ED MORRISSEY WONDERS WHY THE GOOD NEWS ABOUT RETAIL SALES is being ignored:

Retailers expected a boost between 4-5% on “Black Friday”. They got almost twice that, as shoppers flooded the malls on the day after Thanksgiving, the traditional kickoff of the Christmas shopping season. Consumers shrugged off the credit crunch and the rhetoric of the doom-and-gloom Democrats, who promise that poverty lurks just around the corner.

One might think that this would make headlines — but despite the AP’s report, few of its clients appear to have selected it for the Sunday papers.

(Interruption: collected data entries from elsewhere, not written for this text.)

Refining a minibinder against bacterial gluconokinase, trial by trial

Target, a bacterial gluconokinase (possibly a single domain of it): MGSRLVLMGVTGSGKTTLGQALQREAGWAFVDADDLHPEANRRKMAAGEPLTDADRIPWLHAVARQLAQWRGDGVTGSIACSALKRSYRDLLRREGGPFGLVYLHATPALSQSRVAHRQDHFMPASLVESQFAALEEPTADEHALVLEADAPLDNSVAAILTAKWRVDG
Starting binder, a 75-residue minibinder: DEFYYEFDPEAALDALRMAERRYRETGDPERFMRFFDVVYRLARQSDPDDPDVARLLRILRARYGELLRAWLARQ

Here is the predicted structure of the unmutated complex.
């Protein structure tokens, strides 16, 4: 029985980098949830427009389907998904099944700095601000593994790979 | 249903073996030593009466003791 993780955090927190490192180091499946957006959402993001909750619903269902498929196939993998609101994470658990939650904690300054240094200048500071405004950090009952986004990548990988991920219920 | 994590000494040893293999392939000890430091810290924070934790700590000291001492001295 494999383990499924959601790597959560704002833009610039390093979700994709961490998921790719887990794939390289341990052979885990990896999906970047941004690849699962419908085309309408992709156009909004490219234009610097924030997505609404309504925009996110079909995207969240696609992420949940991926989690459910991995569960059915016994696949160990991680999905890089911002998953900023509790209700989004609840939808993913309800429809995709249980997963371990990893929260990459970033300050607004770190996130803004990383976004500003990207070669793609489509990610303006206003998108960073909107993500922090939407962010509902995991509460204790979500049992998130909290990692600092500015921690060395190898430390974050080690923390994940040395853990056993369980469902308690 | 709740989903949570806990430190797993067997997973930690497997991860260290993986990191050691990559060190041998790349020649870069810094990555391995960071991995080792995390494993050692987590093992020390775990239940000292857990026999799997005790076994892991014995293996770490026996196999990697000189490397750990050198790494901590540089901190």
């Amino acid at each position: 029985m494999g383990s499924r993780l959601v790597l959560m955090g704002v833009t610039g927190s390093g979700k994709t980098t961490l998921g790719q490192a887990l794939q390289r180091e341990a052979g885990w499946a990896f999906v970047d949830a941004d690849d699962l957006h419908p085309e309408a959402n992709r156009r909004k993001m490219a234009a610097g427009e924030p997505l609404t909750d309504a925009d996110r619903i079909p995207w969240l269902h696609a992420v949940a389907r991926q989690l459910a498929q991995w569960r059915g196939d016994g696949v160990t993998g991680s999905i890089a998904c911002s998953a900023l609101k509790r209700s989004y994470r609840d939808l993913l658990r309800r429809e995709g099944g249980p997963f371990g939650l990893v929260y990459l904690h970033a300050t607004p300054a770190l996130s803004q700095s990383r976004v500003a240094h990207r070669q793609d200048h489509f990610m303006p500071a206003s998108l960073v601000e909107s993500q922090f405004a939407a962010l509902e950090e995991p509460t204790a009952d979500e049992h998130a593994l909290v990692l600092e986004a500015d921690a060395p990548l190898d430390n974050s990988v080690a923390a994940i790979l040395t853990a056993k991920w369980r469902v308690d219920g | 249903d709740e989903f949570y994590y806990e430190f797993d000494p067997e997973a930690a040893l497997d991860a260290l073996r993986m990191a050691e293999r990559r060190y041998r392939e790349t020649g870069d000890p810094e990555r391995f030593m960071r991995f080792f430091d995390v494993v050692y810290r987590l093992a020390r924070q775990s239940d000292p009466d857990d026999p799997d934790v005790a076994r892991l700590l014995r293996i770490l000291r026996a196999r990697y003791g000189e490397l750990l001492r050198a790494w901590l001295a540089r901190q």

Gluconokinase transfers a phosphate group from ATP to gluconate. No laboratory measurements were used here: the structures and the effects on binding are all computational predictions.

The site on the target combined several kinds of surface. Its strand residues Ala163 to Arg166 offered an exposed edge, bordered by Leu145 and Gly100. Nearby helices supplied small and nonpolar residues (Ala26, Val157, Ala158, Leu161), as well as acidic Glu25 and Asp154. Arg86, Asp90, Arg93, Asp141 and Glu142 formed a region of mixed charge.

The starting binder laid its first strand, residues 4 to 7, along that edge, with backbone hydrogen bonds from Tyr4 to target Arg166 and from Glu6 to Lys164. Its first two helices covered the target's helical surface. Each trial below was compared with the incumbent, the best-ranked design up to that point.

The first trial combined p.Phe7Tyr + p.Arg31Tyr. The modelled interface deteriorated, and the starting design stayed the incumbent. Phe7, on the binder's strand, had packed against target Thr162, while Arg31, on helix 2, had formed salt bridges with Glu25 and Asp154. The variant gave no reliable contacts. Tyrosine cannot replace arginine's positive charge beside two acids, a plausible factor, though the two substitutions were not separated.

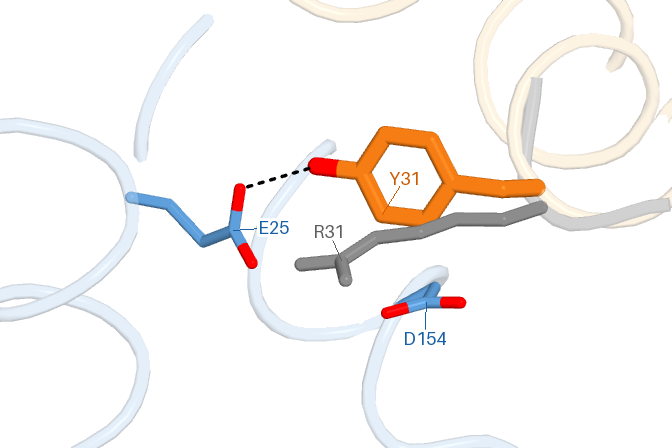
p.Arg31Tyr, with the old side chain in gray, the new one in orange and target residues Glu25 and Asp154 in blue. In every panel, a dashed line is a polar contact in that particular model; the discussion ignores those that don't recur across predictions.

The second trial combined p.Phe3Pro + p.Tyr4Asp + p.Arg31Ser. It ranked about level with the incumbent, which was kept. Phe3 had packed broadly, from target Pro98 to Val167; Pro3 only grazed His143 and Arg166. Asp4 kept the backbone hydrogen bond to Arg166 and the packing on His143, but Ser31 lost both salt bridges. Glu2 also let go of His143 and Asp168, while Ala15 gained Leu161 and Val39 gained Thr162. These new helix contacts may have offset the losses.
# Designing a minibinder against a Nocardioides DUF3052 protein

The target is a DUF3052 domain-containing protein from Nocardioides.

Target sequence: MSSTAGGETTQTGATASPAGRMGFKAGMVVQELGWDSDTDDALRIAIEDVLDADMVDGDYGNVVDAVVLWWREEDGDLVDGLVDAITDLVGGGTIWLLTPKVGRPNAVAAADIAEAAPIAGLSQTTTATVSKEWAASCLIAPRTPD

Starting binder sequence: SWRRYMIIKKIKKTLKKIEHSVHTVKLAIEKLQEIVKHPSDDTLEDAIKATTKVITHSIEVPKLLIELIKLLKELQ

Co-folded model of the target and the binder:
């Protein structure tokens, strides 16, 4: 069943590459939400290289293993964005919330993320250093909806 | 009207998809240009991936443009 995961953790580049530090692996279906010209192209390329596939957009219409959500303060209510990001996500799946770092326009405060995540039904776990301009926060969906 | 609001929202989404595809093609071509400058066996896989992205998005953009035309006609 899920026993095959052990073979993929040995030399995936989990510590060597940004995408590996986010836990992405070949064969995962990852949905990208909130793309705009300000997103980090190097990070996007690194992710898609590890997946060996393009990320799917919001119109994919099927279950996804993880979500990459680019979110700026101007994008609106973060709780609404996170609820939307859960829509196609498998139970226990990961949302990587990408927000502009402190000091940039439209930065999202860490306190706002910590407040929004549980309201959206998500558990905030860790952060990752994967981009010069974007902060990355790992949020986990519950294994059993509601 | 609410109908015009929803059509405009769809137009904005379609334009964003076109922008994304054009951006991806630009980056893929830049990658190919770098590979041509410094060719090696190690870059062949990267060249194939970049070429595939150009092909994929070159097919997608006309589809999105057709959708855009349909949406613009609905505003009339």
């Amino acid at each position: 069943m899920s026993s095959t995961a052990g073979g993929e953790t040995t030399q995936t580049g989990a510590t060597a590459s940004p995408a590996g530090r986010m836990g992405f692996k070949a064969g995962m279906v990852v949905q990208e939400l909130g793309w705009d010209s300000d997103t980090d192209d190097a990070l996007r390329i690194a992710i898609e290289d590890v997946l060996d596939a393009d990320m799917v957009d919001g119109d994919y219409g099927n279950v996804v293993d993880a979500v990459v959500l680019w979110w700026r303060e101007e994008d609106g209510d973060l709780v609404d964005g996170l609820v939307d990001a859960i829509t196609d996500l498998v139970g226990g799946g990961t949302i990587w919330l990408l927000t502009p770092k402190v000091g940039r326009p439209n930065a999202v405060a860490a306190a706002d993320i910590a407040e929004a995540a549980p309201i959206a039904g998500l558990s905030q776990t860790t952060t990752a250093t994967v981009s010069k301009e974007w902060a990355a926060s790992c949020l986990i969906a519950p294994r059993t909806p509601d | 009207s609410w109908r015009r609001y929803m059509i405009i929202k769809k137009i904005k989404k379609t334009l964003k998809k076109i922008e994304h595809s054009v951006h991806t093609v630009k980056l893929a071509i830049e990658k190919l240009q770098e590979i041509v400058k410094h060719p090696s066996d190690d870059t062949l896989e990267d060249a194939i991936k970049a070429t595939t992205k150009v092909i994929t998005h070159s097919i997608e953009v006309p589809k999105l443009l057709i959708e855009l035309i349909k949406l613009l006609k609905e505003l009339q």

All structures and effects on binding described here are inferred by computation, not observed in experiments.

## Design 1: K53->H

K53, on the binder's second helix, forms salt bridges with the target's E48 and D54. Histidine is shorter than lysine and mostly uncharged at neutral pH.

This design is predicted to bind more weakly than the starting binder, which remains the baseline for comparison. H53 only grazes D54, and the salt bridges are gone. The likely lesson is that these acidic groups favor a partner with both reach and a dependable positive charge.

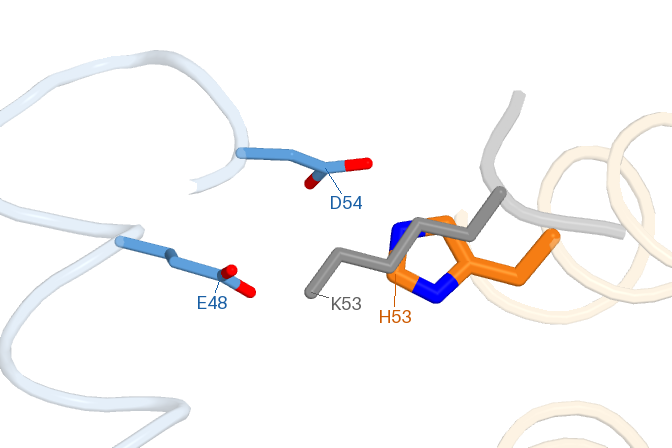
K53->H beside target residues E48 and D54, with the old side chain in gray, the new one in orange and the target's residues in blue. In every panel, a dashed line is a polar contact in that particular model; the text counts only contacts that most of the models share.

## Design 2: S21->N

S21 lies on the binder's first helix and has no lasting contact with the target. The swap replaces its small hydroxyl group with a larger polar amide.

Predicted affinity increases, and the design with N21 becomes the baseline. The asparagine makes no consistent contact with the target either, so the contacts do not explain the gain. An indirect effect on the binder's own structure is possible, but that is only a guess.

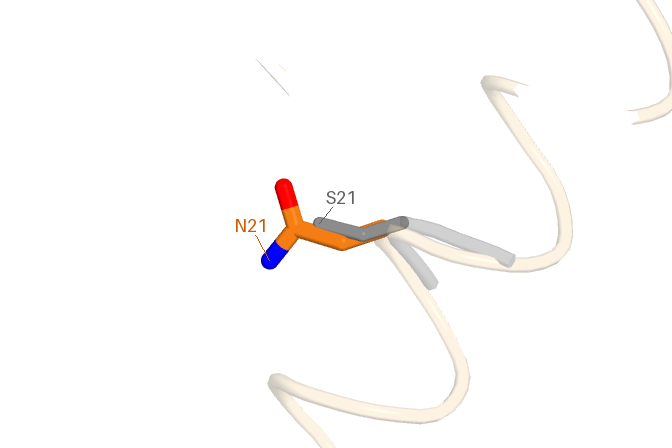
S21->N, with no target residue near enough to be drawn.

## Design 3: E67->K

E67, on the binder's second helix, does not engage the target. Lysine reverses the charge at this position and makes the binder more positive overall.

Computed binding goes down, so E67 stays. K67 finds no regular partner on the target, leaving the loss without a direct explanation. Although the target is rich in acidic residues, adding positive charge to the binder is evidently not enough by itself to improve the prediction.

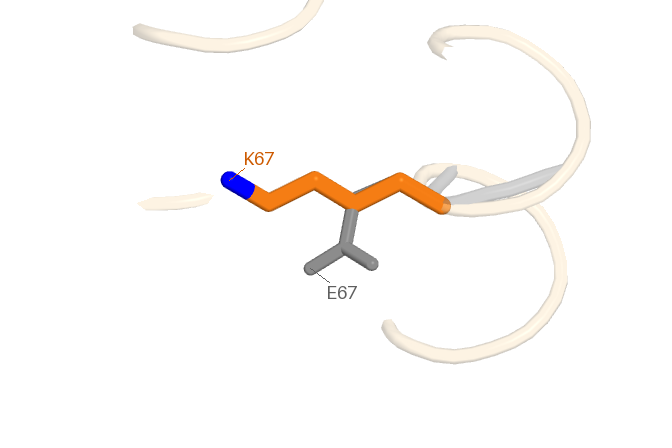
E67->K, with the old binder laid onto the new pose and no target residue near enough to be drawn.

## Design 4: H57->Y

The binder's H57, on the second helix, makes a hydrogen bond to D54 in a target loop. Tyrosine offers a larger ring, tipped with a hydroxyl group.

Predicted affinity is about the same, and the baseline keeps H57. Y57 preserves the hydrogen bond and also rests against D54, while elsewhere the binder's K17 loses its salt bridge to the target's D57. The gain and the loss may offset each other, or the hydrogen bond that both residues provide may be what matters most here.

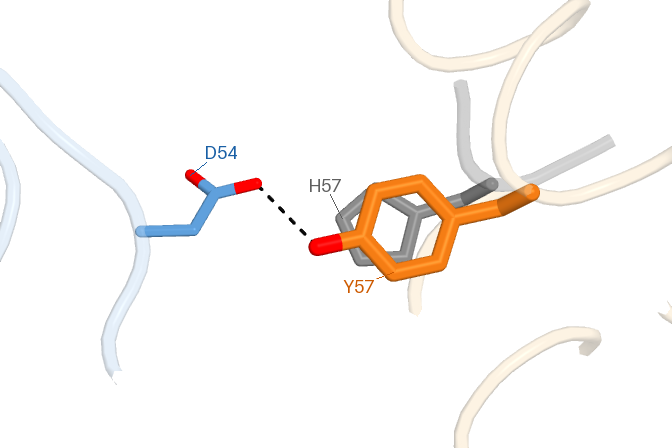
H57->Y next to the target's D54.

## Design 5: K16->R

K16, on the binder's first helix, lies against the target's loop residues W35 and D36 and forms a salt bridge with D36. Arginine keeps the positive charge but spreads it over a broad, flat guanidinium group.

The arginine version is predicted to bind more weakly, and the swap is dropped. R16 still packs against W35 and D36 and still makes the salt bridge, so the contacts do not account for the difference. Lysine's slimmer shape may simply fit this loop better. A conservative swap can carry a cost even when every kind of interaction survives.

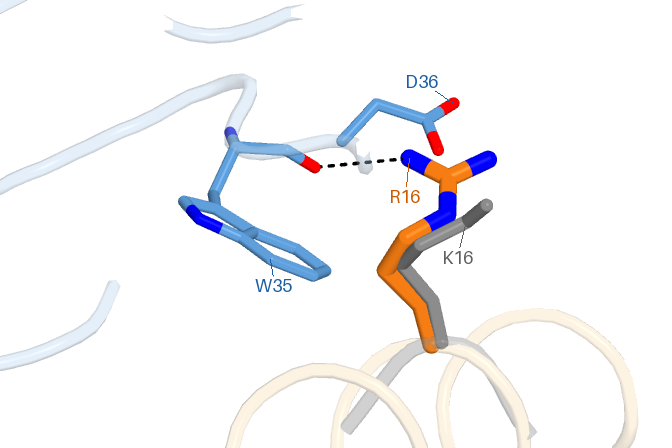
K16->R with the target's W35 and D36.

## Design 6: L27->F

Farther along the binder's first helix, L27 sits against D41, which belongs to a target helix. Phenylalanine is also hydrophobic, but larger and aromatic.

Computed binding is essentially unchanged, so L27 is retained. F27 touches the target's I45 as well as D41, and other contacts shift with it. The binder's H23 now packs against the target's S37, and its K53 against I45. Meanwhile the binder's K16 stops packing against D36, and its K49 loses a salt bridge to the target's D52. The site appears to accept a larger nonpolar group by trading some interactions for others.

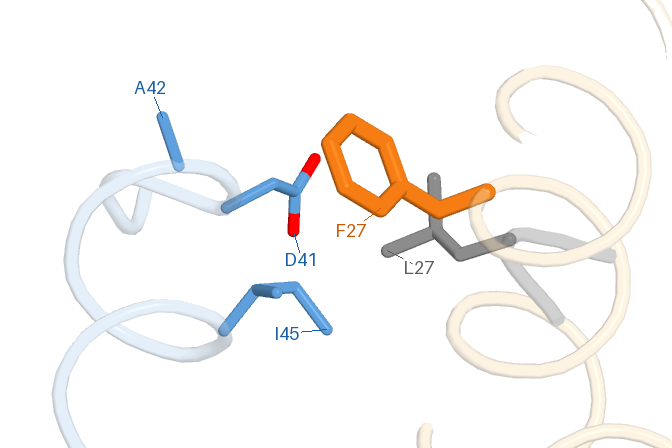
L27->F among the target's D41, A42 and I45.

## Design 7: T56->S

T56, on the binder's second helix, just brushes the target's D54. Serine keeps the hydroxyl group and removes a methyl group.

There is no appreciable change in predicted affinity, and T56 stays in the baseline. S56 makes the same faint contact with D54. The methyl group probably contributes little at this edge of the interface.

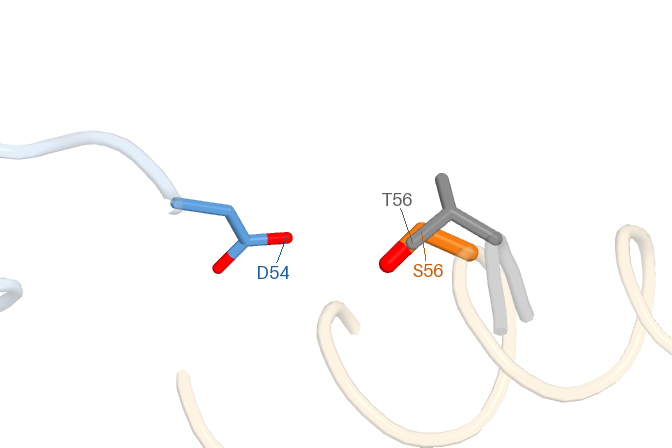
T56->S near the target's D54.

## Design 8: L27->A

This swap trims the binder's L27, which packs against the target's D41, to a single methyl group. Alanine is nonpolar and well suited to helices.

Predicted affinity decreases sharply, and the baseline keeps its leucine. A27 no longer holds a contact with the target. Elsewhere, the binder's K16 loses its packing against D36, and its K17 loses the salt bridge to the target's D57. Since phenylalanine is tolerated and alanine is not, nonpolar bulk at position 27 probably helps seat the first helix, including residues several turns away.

Hmm. This sounds familiar. Where have I heard something like it before? Oh, yes, right here:

I have found over the years that there is often a huge disconnect between belief about the economy and the true economic state of affairs. Until the statistics are actually published, people tend to assess the economy through the eyes of the national media. In 1992, when Bill Clinton won the presidency based on worries about the economy, the statistics that came out after the election showed that the period leading up to November had actually been a period of record growth. . . . In his 1996 State of the Union speech, President Clinton said we had the best economy in thirty years — a statement that sent a flurry of reporters to check actual statistics rather than popular political movements and sweeping, politically motivated statements. The more people looked at the facts, the more they agreed, and six months later, there was near-unanimity that the economy was in good shape. Had the economy changed? No, what had changed was knowledge about the true facts of the economy.

Hmm. Wildly incorrect ideas about the state of the economy in 1992. A focus on facts that showed the good economic news in 1996. What could account for that change? And why does it seem to have worn off in the 2008 season?